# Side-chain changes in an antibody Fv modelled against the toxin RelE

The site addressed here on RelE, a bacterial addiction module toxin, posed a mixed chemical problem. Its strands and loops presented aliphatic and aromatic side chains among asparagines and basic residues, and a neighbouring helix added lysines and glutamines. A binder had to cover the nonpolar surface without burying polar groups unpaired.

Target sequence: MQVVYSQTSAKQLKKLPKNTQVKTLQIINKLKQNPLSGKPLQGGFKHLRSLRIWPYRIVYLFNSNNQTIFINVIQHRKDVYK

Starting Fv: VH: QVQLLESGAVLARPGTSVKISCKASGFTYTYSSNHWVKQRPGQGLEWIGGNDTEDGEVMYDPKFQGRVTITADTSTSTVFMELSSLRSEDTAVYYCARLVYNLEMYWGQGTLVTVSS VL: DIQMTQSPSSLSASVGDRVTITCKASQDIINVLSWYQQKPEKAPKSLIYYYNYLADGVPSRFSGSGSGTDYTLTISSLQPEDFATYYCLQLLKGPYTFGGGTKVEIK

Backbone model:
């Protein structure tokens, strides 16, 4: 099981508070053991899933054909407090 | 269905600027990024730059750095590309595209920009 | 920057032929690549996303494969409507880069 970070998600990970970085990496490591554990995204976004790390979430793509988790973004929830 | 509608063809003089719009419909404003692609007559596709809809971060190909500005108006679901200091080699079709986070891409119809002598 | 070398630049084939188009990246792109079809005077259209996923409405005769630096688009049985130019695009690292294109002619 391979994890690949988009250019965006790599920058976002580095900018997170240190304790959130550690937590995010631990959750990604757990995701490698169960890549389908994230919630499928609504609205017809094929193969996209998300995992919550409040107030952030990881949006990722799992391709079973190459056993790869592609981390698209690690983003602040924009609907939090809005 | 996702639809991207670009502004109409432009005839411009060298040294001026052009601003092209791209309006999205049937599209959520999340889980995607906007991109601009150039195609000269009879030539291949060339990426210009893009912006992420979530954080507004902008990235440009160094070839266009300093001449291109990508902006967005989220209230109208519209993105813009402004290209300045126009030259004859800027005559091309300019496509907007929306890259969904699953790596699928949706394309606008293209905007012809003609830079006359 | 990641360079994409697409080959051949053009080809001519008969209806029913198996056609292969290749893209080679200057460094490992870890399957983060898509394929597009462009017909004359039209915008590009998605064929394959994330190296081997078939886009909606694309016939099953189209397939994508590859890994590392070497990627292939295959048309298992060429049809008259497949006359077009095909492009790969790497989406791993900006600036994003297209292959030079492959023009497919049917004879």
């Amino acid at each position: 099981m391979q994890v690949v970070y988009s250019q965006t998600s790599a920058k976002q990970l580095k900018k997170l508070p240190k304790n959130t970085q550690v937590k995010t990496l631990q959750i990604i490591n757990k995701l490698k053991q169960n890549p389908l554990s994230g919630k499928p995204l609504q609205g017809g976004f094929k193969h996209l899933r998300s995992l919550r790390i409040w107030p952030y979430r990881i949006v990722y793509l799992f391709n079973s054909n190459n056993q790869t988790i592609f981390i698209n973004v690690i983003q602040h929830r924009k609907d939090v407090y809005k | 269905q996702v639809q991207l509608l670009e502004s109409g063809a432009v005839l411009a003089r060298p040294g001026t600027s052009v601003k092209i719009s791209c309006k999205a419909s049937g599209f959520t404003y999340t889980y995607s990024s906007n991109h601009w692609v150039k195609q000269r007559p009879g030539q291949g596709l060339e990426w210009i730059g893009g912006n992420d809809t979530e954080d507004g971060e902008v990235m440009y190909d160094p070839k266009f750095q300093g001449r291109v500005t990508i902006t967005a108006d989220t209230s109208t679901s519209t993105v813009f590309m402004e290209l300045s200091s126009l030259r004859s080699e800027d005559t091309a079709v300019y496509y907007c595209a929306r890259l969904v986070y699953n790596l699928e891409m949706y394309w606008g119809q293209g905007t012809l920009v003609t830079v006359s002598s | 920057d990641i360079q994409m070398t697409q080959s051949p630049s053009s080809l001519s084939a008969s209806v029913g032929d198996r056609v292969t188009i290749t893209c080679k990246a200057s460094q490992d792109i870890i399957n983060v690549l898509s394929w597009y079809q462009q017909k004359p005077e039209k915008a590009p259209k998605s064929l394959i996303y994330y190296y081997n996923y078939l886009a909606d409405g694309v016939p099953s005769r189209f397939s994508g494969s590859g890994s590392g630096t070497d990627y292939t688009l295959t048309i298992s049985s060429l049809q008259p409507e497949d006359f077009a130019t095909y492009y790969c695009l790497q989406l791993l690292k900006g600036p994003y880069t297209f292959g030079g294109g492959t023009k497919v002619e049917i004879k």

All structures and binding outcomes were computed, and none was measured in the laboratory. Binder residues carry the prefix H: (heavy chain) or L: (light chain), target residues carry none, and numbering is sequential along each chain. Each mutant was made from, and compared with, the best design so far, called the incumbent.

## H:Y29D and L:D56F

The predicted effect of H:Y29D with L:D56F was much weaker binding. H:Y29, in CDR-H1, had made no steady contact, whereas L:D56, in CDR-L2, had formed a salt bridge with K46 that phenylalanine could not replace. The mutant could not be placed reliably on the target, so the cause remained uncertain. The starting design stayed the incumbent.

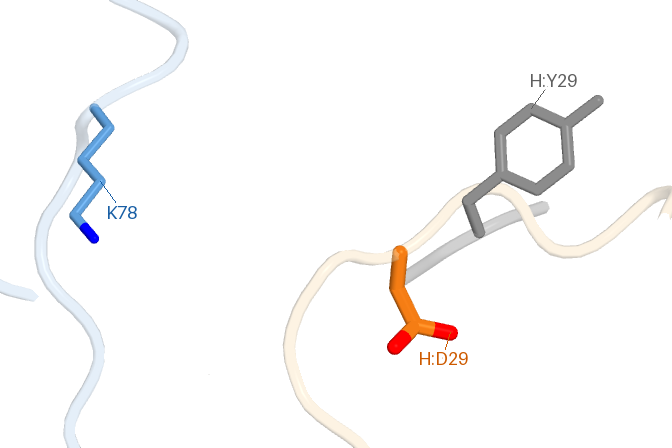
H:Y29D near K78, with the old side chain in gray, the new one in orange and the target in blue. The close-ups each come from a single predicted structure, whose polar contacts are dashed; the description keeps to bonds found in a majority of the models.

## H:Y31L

##############################

Exercise objective ->
Could you find every line in the records above that contains the word "residues" and copy it?

Completed exercise ->
The site addressed here on RelE, a bacterial addiction module toxin, posed a mixed chemical problem. Its strands and loops presented aliphatic and aromatic side chains among asparagines and basic residues, and a neighbouring helix added lysines and glutamines. A binder had to cover the nonpolar surface without burying polar groups unpaired.
All structures and binding outcomes were computed, and none was measured in the laboratory. Binder residues carry the prefix H: (heavy chain) or L: (light chain), target residues carry none, and numbering is sequential along each chain. Each mutant was made from, and compared with, the best design so far, called the incumbent.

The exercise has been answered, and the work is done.